## [YOUR INSTRUCTIONS]
With the line containing "Every structure and" as the start and the line containing "What happens when" as the end, transcribe that span of the entries below exactly, including both.

Source records:
----------------------------------------

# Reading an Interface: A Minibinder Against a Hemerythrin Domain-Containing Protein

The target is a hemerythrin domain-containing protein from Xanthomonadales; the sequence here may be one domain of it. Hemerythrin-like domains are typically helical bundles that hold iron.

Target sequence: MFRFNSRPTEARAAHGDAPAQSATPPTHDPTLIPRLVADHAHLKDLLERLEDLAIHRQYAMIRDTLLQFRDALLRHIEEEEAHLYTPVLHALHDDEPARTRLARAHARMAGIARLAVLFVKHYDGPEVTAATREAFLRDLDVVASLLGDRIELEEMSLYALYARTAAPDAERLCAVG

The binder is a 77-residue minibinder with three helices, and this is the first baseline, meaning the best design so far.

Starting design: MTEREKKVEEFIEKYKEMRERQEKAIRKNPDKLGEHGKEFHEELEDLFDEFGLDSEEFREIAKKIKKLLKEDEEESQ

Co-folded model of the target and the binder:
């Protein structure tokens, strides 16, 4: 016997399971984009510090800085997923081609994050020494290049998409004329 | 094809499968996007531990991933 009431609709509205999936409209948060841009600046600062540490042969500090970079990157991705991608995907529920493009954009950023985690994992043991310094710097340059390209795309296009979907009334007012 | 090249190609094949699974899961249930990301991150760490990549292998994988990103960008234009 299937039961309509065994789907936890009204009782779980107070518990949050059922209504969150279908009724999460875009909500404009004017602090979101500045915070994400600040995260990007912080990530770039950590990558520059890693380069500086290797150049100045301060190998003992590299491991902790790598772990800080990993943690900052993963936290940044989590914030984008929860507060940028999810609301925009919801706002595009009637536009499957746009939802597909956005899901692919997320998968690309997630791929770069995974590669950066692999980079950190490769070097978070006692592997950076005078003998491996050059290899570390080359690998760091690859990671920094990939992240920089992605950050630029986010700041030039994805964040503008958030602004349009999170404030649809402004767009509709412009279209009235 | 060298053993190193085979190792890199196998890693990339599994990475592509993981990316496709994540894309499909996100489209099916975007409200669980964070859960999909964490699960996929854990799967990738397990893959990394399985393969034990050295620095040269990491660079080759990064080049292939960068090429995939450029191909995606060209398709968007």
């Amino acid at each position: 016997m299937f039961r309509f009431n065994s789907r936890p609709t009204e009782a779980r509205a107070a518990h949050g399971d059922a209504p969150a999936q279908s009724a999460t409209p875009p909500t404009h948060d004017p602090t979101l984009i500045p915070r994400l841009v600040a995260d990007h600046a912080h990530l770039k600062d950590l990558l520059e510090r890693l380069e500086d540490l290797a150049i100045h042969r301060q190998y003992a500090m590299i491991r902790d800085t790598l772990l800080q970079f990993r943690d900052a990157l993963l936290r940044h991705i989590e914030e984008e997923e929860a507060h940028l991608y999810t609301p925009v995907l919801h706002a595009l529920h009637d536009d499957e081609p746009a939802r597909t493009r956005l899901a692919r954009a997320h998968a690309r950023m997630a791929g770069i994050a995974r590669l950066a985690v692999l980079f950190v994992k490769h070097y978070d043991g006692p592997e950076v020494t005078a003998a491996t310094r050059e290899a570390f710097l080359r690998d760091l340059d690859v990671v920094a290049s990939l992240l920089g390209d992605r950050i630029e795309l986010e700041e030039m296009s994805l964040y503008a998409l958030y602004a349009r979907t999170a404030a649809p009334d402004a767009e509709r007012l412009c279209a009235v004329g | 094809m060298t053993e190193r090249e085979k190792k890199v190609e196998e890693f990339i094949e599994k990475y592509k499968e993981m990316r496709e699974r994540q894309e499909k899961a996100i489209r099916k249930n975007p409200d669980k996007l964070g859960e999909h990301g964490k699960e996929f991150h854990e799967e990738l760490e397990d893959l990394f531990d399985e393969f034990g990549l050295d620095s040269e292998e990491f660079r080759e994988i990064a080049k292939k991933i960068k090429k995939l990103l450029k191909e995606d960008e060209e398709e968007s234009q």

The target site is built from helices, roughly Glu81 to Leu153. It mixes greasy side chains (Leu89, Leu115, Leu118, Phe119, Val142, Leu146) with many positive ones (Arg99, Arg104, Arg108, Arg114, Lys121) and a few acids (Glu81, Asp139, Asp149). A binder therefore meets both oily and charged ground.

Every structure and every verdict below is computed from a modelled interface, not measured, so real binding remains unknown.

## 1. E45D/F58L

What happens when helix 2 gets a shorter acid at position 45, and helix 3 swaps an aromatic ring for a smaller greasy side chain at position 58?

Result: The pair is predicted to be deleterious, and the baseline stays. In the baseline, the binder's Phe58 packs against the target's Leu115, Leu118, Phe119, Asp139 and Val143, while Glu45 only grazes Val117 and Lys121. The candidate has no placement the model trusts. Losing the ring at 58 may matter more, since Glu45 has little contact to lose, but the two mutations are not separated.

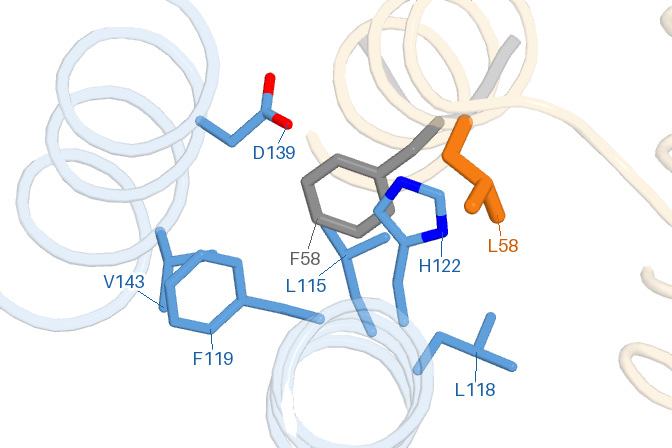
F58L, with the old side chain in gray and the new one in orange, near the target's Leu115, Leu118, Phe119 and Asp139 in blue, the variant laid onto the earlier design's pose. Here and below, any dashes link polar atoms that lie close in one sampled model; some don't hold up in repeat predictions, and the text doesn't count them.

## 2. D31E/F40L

----------------------------------------

## [EXERCISE ANSWER]
Every structure and every verdict below is computed from a modelled interface, not measured, so real binding remains unknown.

## 1. E45D/F58L

What happens when helix 2 gets a shorter acid at position 45, and helix 3 swaps an aromatic ring for a smaller greasy side chain at position 58?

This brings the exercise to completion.